Blunt gastric traumatic injuries: a case revealed at endoscopy

Mohammed Amine Benatta

Military University Hospital, Oran, Algeria

Gastroenterology Department, Military University Hospital, Oran, Algeria

Conflict of Interest: None

Correspondence to: Mohammed Amine Benatta, 156 Bakhti Nouba Oran, Algeria, e-mail: benattaamine@yahoo.fr

Received 30 March 2012; accepted 21 April 2012

A 24-year-old man was referred to surgical emergency with abdominal pain after a poly-traumatism caused by a car traffic accident, without abnormalities at physical examination and normal findings at thorax radiography, radiography of the pelvis, ultrasonography and abdominal CT scan. Two days later, a peritoneal lavage was scheduled after an upper gastrointestinal endoscopy for persistent and unexplained abdominal pain. The endoscopic findings were a transversal dilaceration several centimeters long and more than one centimeter wide in the fundus with apparent muscular layer and many blood clots (Fig. 1). Our patient was treated with intravenous proton pump inhibitors for 3 days and then with oral relay. Two weeks later an endoscopic control revealed a central clean ulceration with converging folds (Fig. 2). These findings were suggestive of an endoscopic healing.

 

 

 

 

This kind of lesion is more often the consequence of high velocity impact involving the epigastric region in the post-meal phase which favors a condition of gas­tric fullness. Car traffic accidents are the most frequent cause of these injuries and are increasingly seen in young populations. Blunt traumatic injuries of the stomach have rarely been described in the medical literature [1,2]; their inci­dence is estimated between 0.4% and 1.7% of all abdominal traumas [1,3]. The fundus tends to be the most commonly damaged part of the stomach, according to the direct proportionality between pressure and the radius of the cavity (Laplace’s law). The thick muscular walls of the stomach make it more resistant to injuries than the other organs. The external, the internal or the middle layer may be partially involved because of the trauma. Peritoneal symptoms are expected and progression to perforation is possible. Blunt gastric traumatic injuries and their endoscopic appearance have been infrequently reported in the medical literature. In our case, the gastric trauma was misdiagnosed at abdominal CT scan. Upper gastrointestinal endoscopy allows an accurate diagnosis and imposes medical treatment.

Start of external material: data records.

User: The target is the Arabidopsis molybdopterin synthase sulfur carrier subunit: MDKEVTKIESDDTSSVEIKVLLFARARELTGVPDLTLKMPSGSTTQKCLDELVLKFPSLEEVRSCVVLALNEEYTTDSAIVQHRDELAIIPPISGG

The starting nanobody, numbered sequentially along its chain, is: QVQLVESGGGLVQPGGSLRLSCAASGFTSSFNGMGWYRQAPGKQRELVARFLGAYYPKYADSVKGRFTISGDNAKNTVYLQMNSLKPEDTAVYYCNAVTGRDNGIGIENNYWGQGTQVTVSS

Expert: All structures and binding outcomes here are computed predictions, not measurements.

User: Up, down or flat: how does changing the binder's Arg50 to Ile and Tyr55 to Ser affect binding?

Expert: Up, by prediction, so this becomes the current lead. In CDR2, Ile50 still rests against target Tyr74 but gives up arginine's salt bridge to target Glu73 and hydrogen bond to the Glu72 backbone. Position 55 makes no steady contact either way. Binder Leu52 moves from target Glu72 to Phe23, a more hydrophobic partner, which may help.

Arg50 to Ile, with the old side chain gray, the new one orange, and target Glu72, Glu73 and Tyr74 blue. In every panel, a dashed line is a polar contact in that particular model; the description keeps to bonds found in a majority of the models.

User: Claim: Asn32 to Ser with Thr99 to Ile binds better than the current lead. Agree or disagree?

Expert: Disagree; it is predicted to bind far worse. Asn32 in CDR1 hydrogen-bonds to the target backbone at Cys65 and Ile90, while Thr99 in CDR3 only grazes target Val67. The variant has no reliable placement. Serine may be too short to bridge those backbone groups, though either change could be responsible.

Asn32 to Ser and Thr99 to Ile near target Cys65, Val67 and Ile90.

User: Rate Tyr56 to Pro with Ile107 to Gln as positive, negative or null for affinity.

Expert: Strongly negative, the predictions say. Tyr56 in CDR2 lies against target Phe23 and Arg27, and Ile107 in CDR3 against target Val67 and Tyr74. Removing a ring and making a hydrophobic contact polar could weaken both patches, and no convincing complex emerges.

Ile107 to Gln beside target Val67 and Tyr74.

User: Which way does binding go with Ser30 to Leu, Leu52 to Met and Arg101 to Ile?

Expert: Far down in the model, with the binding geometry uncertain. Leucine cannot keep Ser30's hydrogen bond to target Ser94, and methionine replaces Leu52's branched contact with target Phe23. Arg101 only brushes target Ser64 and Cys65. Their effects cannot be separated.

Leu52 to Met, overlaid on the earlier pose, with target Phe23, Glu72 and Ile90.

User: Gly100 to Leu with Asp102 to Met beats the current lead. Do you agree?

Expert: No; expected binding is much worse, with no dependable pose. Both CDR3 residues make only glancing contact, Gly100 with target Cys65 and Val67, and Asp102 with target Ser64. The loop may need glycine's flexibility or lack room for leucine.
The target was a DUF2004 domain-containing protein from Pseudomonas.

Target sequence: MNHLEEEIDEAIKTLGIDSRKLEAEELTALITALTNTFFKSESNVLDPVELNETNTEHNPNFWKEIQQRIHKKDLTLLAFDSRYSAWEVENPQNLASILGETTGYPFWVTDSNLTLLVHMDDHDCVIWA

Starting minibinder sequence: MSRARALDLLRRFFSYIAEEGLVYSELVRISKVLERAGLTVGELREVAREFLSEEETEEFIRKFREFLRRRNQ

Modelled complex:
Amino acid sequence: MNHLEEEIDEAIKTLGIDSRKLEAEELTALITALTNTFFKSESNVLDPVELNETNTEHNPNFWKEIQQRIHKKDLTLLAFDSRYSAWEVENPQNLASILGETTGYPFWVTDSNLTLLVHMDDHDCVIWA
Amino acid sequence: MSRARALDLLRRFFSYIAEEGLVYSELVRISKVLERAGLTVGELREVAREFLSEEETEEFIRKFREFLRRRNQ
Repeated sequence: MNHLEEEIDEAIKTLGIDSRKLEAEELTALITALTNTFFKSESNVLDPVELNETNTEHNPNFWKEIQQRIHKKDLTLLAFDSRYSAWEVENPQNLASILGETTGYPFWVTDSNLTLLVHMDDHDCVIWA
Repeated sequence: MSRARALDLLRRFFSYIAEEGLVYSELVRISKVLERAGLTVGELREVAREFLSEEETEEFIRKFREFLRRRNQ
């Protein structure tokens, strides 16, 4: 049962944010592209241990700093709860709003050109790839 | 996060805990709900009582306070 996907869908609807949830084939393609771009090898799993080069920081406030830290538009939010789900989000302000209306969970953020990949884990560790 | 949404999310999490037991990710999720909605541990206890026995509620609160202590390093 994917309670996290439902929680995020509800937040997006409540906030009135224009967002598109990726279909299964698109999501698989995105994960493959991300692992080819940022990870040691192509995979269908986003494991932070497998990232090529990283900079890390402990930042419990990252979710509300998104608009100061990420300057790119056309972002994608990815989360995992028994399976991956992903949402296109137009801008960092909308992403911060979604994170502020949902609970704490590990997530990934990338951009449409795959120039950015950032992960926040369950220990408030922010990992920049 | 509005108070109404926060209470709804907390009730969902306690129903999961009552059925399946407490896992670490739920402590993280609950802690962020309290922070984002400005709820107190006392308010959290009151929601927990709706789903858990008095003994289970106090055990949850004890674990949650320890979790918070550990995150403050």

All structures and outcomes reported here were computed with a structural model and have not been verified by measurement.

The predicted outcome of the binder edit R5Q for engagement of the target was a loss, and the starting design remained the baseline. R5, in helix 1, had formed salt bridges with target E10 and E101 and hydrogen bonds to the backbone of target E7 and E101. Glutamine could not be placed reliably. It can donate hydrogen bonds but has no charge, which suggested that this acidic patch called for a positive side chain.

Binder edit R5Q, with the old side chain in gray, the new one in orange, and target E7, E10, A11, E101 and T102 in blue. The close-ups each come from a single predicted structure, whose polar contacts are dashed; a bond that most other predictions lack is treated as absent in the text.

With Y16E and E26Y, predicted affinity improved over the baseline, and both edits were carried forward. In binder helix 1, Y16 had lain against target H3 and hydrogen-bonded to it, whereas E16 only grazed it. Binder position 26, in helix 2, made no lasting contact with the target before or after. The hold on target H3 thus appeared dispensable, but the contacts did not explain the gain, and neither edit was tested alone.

Endoscopic management and medical treatment avoids peritoneal lavage and possible complications such as perforation of the stomach and peritonitis. Endoscopic evaluation of gastric lesions in trauma­tized patients may be useful especially in cases with unexplained abdominal pain.

References

  1. Brunsting LA, Morton JH. Gastric rupture from blunt abdominal trauma. J Trauma 1987;27:887-891.

  2. Yajko RD, Seydel F, Trimble C. Rupture of the stomach from blunt abdom­inal trauma. J Trauma 1975;15:77-83.

  3. Pikoulis E, Delis S, Tsatsoulis P, et al. Blunt injuries of the stomach. Eur J Surg 1999;165:937-939.